Journal of Biological Systems | 2006
Edward R. Dougherty; Ulisses Braga-Neto
Knowing the roles of mathematics and computation in experimental science is important for computational biology because these roles determine to a great extent how research in this field should be pursued and how it should relate to biology in general. The present paper examines the epistemology of computational biology from the perspective of modern science, the underlying principle of which is that a scientific theory must have two parts: (1) a structural model, which is a mathematical construct that aims to represent a selected portion of physical reality and (2) a well-defined procedure for relating consequences of the model to quantifiable observations. We also explore the contingency and creative nature of a scientific theory. Among the questions considered are: Can computational biology form the theoretical core of biology? What is the basis, if any, for choosing one particular model over another?

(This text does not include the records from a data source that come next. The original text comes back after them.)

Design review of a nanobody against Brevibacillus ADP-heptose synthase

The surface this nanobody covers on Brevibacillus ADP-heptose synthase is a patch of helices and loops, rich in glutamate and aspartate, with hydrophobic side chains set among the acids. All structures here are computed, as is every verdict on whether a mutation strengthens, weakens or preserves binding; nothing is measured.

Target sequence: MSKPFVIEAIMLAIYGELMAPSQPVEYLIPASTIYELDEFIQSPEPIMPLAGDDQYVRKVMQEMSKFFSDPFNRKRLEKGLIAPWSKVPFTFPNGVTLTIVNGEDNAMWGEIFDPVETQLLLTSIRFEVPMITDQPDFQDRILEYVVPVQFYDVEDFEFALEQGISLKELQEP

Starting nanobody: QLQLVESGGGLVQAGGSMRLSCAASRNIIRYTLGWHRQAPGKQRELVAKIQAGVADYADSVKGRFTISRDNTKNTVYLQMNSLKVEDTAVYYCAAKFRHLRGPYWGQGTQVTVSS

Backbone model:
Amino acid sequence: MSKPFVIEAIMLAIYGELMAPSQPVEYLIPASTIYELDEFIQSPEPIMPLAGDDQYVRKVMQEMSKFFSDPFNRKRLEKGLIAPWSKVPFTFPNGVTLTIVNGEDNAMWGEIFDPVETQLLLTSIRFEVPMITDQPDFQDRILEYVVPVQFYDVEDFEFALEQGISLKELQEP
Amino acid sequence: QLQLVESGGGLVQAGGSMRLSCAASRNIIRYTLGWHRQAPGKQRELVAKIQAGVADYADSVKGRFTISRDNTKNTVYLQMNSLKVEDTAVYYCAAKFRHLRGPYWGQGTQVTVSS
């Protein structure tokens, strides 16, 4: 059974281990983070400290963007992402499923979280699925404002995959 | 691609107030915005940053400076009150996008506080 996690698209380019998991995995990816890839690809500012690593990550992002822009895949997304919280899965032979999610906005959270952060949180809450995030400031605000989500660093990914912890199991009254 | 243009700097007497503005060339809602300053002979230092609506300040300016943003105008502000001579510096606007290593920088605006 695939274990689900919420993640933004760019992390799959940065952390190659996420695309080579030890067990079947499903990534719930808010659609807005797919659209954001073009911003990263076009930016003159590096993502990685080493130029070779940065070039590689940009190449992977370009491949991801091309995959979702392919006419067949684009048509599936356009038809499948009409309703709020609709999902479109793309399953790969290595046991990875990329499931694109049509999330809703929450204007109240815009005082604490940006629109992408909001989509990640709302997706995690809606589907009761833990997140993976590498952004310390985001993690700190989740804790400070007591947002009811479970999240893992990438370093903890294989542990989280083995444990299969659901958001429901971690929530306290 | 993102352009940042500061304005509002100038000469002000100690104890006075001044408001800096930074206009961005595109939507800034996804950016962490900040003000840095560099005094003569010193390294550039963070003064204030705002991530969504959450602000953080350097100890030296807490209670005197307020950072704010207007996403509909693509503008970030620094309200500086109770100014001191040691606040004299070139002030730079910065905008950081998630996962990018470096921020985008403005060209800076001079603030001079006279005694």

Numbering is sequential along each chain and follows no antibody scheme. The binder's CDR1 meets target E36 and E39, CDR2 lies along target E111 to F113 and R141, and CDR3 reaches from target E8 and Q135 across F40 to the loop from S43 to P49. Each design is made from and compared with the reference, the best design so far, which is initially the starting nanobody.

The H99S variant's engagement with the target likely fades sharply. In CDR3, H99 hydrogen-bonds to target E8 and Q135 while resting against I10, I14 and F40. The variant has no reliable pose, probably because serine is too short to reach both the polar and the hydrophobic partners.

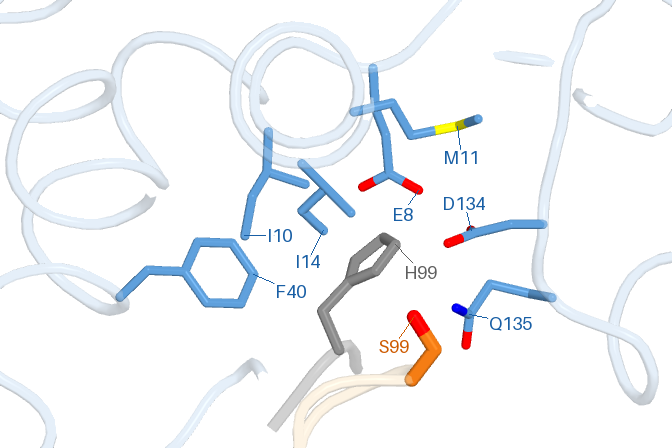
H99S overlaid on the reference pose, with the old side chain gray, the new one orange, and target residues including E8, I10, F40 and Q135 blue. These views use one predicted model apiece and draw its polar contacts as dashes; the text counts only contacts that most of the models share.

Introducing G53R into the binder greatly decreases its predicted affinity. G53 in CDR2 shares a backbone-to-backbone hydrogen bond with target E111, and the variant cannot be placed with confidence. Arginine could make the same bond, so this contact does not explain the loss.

And what is the role of computation in science, and in biology in particular? We examine how this broad epistemological framework applies to important statistical methodologies pertaining to computational biology, such as expression-based phenotype classification, gene regulatory networks, and clustering. We consider classification in detail, as the epistemological issues raised by classification are related to all computational-biology topics in which statistical prediction plays a key role. We pay particular attention to classifier-model validity and its relation to estimation rules.